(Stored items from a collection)
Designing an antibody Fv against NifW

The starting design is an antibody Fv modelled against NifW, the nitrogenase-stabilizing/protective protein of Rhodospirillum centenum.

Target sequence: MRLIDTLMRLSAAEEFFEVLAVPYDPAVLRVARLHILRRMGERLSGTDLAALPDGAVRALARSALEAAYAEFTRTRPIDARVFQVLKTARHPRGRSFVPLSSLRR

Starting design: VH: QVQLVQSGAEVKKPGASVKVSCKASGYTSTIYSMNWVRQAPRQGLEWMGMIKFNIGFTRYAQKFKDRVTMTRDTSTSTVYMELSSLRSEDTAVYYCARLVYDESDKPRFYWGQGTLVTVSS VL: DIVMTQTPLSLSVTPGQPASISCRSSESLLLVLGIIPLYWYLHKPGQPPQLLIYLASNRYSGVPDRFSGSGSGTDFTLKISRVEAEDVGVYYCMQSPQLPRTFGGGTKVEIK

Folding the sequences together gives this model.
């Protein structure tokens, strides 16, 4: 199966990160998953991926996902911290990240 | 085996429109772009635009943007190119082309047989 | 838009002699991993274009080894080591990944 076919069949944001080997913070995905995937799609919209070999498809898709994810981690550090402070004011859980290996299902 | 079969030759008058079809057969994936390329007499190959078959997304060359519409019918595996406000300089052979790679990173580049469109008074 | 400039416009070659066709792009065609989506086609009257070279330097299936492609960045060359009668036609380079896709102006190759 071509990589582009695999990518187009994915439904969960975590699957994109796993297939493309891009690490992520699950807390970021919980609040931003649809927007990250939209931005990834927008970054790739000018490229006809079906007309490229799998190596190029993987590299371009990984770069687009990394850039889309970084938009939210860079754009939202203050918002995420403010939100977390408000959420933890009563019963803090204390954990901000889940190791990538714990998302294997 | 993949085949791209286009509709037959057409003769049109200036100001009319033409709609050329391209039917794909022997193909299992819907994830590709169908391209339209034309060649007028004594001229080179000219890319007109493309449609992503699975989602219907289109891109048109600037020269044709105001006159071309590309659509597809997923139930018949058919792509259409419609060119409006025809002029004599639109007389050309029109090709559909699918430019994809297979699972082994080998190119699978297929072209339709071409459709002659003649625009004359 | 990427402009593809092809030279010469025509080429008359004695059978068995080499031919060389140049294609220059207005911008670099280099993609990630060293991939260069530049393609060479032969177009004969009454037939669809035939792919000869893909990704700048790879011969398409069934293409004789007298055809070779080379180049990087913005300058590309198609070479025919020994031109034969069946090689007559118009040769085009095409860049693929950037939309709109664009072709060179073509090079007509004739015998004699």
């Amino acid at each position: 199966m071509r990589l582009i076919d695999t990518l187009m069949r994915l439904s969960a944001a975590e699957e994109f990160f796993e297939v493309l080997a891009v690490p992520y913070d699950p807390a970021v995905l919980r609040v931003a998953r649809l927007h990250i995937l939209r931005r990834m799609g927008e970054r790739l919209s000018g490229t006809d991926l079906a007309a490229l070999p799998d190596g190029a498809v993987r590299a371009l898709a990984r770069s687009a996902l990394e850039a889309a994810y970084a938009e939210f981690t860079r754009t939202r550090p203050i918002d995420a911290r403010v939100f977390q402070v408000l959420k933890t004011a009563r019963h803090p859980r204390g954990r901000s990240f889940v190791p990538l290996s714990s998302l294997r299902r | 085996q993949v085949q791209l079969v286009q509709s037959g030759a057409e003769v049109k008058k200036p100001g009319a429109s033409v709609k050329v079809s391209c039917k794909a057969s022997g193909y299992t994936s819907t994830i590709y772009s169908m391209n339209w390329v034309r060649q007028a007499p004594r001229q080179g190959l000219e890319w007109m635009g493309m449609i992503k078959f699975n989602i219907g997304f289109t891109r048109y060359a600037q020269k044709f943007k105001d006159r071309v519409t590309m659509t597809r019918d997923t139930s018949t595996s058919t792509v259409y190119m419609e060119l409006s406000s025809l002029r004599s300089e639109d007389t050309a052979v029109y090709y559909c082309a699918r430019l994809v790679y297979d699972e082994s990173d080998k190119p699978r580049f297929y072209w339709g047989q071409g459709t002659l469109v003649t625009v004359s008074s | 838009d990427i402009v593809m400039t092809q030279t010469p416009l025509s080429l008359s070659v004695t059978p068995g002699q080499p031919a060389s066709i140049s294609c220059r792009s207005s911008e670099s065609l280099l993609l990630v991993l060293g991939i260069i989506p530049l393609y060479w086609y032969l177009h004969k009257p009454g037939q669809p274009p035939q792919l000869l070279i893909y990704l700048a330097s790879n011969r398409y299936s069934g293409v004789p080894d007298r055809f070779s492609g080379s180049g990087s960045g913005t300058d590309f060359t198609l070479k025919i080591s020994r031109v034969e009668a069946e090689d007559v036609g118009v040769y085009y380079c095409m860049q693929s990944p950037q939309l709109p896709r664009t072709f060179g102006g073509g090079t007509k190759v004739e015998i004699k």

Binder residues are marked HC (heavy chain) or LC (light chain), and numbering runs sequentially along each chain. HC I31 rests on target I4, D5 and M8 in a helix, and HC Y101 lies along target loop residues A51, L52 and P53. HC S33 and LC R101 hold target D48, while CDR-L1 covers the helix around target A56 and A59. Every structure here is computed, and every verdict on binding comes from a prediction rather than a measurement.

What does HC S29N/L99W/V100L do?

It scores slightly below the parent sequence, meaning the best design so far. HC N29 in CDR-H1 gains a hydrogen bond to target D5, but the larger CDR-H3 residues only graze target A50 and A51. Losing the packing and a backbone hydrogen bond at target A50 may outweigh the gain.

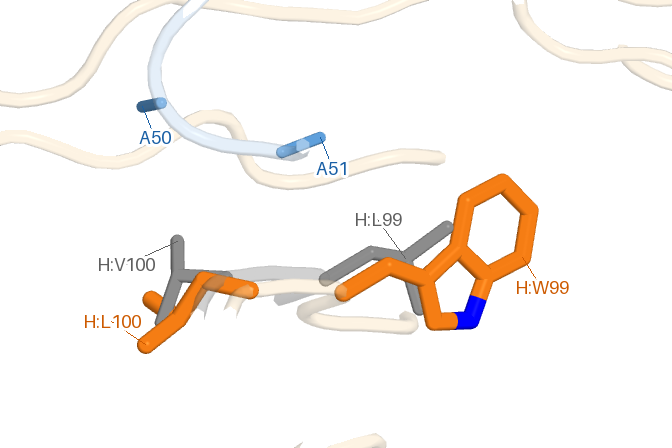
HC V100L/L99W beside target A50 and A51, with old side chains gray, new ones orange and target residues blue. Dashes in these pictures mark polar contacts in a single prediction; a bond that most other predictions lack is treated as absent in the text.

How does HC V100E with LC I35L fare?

#### The problem
Reproduce only the lines from the line that holds "It scores slightly" through the end of the records, exactly as they stand, both ends included and pictures excluded.

#### Completed exercise
It scores slightly below the parent sequence, meaning the best design so far. HC N29 in CDR-H1 gains a hydrogen bond to target D5, but the larger CDR-H3 residues only graze target A50 and A51. Losing the packing and a backbone hydrogen bond at target A50 may outweigh the gain.

HC V100L/L99W beside target A50 and A51, with old side chains gray, new ones orange and target residues blue. Dashes in these pictures mark polar contacts in a single prediction; a bond that most other predictions lack is treated as absent in the text.

How does HC V100E with LC I35L fare?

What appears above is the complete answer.